**HOW TO COMPLETE THIS TASK**
If a line of the data contains the word "water", it is counted; report how many such lines there are and nothing else.

(Records contained in a dataset)
*** Begin section ***

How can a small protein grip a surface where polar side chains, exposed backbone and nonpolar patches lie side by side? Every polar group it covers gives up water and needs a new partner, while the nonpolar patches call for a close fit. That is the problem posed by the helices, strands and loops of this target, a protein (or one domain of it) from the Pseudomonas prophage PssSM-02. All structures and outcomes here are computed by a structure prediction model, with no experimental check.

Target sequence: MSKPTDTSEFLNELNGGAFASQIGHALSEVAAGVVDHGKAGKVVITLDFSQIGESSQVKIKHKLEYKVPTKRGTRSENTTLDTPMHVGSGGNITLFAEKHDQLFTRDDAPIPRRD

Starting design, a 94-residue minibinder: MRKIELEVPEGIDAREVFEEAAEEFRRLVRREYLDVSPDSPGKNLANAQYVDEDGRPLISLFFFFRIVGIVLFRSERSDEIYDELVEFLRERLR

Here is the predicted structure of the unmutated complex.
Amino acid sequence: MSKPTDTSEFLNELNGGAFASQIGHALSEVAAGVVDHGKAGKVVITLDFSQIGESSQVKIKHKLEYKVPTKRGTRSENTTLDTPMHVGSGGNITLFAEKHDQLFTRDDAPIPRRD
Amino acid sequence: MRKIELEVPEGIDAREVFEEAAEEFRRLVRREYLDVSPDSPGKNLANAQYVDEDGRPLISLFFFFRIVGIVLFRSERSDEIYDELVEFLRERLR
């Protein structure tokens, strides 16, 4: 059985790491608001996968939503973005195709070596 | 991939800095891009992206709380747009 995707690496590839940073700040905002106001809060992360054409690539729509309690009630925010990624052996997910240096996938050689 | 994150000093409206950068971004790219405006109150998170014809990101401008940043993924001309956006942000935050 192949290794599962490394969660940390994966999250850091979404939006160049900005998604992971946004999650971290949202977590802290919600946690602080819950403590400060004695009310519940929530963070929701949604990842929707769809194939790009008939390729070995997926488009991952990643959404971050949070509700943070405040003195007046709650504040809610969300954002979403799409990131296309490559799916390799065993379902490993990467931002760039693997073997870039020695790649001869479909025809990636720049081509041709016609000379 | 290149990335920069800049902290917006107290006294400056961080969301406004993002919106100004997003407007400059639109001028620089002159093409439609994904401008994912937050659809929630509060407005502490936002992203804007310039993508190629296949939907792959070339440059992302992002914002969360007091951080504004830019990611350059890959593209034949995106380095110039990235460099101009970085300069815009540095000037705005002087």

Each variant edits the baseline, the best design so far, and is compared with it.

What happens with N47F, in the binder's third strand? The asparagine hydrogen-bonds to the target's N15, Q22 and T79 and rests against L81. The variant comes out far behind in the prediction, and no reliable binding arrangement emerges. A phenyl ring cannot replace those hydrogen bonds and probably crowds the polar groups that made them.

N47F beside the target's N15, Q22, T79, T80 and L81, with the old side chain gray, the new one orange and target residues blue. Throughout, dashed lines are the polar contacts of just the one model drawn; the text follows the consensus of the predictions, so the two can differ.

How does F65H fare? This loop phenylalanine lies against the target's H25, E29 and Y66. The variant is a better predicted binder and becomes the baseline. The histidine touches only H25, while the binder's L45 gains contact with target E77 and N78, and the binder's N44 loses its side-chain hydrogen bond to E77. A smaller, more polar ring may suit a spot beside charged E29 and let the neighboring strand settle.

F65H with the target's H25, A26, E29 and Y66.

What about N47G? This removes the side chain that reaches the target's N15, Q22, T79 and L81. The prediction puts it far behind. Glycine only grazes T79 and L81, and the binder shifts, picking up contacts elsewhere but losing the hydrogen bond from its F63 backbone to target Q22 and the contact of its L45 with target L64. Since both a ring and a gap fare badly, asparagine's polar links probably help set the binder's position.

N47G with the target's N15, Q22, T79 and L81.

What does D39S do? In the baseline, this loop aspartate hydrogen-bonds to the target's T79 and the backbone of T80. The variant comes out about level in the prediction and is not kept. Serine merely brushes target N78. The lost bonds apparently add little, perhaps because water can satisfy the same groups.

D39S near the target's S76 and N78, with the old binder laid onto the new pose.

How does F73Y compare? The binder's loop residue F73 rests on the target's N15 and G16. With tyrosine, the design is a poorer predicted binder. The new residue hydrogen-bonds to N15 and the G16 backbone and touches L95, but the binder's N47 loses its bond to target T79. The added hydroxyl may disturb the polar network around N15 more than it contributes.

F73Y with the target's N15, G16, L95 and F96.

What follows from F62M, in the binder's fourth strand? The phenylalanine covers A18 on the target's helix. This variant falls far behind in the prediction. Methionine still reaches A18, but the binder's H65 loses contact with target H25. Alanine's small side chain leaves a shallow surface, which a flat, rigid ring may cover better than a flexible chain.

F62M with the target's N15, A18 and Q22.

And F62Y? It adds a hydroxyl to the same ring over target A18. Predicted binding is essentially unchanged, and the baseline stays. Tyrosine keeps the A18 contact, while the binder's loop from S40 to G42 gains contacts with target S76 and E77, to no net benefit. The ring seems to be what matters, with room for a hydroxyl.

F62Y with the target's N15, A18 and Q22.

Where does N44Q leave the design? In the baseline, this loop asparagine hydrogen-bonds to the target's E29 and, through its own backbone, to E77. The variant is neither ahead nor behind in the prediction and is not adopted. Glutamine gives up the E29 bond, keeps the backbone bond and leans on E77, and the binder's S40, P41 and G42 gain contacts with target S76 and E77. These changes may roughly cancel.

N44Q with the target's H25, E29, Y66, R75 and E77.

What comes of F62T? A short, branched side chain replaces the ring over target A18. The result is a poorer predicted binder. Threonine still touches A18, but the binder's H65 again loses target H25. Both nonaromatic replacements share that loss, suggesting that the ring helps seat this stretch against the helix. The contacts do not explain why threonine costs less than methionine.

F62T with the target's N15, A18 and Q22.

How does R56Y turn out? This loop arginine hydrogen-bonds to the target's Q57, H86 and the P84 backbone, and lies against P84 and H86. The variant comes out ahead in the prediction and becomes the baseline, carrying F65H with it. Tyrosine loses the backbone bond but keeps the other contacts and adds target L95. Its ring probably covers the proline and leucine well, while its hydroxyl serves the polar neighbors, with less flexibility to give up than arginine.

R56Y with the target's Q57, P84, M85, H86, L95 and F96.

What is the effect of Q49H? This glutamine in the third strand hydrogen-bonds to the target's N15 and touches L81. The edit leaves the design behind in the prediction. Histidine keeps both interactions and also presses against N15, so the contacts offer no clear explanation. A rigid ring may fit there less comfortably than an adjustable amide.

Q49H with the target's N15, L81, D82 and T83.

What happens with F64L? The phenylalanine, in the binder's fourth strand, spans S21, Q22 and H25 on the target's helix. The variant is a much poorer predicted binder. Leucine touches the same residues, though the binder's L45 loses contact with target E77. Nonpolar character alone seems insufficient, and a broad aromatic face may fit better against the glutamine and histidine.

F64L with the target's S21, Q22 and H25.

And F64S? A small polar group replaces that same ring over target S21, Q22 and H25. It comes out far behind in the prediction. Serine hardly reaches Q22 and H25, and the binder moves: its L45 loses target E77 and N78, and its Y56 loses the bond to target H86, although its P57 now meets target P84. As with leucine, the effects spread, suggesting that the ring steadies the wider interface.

*** End section ***

**SOLUTION**
2